BHP has weighed in on the iron ore market, providing several insights into pricing dynamics and the emergence of higher-grade iron ore from its operations.
“The market was supported most recently by the elevated blast furnace run rate in China and several disruptions to iron ore supply, including weather-related impacts to seaborne supply and the extended impact of safety inspections at Chinese domestic iron ore mines,” BHP’s ‘Economic and Commodity Outlook’ report said.
Depleted Chinese stocks has seen the iron ore price (CFR China) rise 12 per cent since early May.
BHP said it will benefit from the entry of higher-grade supply from its Simandou project in Guinea, where first tonnes are expected by the end of this year.

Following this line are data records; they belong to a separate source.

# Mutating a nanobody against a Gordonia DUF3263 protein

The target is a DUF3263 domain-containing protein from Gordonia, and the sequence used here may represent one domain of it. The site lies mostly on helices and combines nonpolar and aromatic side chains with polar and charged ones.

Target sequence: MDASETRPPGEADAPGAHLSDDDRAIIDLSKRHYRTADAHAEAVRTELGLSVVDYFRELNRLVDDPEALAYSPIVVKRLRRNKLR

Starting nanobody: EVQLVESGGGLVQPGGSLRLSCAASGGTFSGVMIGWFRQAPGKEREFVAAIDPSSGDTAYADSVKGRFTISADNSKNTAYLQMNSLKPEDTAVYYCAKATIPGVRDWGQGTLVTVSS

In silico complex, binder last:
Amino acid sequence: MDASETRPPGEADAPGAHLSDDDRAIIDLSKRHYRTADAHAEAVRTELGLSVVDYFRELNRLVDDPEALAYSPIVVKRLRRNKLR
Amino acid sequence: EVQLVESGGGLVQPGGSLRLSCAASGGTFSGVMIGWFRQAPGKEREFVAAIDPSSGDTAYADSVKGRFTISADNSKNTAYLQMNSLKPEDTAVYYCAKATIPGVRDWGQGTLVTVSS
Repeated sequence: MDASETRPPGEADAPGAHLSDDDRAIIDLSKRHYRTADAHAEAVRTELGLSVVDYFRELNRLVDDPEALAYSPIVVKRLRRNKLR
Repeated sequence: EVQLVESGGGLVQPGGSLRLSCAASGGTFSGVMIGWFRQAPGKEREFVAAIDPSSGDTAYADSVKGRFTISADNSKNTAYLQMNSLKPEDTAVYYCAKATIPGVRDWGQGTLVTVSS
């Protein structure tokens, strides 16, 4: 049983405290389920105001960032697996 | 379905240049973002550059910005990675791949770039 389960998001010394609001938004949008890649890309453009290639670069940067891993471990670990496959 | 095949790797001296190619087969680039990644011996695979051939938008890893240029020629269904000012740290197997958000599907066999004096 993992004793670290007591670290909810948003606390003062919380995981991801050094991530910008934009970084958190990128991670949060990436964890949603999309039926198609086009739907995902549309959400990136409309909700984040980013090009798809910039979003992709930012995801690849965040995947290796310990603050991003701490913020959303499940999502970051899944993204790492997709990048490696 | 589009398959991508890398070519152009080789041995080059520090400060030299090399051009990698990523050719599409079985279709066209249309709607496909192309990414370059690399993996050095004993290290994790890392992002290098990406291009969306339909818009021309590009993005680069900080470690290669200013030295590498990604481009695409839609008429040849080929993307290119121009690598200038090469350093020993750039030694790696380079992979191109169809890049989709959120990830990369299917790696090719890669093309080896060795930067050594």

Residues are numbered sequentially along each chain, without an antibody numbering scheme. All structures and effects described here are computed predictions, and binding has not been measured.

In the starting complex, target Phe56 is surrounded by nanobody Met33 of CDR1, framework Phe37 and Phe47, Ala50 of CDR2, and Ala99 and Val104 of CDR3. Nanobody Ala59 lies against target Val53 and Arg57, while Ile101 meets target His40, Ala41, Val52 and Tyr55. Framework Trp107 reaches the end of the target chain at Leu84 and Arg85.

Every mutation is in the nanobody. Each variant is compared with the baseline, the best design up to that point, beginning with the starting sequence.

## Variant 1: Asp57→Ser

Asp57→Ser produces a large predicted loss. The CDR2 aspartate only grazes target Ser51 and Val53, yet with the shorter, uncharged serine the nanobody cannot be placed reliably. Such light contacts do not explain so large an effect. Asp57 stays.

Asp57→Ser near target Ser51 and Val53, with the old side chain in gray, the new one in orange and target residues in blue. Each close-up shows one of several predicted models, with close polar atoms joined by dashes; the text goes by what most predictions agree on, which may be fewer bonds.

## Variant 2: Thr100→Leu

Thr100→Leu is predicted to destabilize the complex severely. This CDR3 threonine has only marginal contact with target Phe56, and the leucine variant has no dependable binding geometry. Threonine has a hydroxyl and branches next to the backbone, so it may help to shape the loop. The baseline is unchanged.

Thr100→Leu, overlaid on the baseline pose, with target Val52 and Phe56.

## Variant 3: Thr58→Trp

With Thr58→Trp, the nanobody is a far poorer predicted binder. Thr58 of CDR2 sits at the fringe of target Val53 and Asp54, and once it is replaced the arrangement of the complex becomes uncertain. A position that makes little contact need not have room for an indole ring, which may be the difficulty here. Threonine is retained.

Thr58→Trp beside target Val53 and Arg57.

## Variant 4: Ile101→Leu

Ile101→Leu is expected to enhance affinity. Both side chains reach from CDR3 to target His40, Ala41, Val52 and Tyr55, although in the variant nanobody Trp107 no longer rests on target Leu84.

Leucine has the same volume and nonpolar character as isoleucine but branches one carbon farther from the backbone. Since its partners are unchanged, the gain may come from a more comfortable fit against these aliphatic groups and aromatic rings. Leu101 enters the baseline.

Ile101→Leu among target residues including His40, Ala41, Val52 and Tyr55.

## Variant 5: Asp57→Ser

“We expect these volumes to primarily produce higher grade fines, rather than mid-grade brackets, like those from the Pilbara,” the report said.
BHP also expects India to be an “opportunistic importer” during periods of domestic supply disruption.
“These evolving market dynamics will make it even more important to create competitive advantage and to grow value through driving exceptional operational performance,” the report said.
“The external environment in fiscal year 2025 was dominated by policy uncertainty, with tariffs, fiscal, monetary and industrial policy, shaping investment and trade flows.
“Despite these dynamics, demand for BHP’s commodities has been resilient and in the case of copper, demand has been higher than previously expected.”
That resilience is also clear in iron ore, with the company estimating cost support for seaborne supply sits at $US80–100 per tonne cost and freight (CFR), with about 180 million tonnes of higher-cost production under pressure at the top end of that range.
BHP has proven its strength in the Pilbara, with Western Australia Iron Ore (WAIO) setting multiple records, producing 257 million tonnes in the 2024–25 financial year (FY25) with 290 million tonnes (Mt) produced on a 100 per cent basis. The new South Flank iron ore operation exceeded its nameplate 80Mt capacity in its first full year.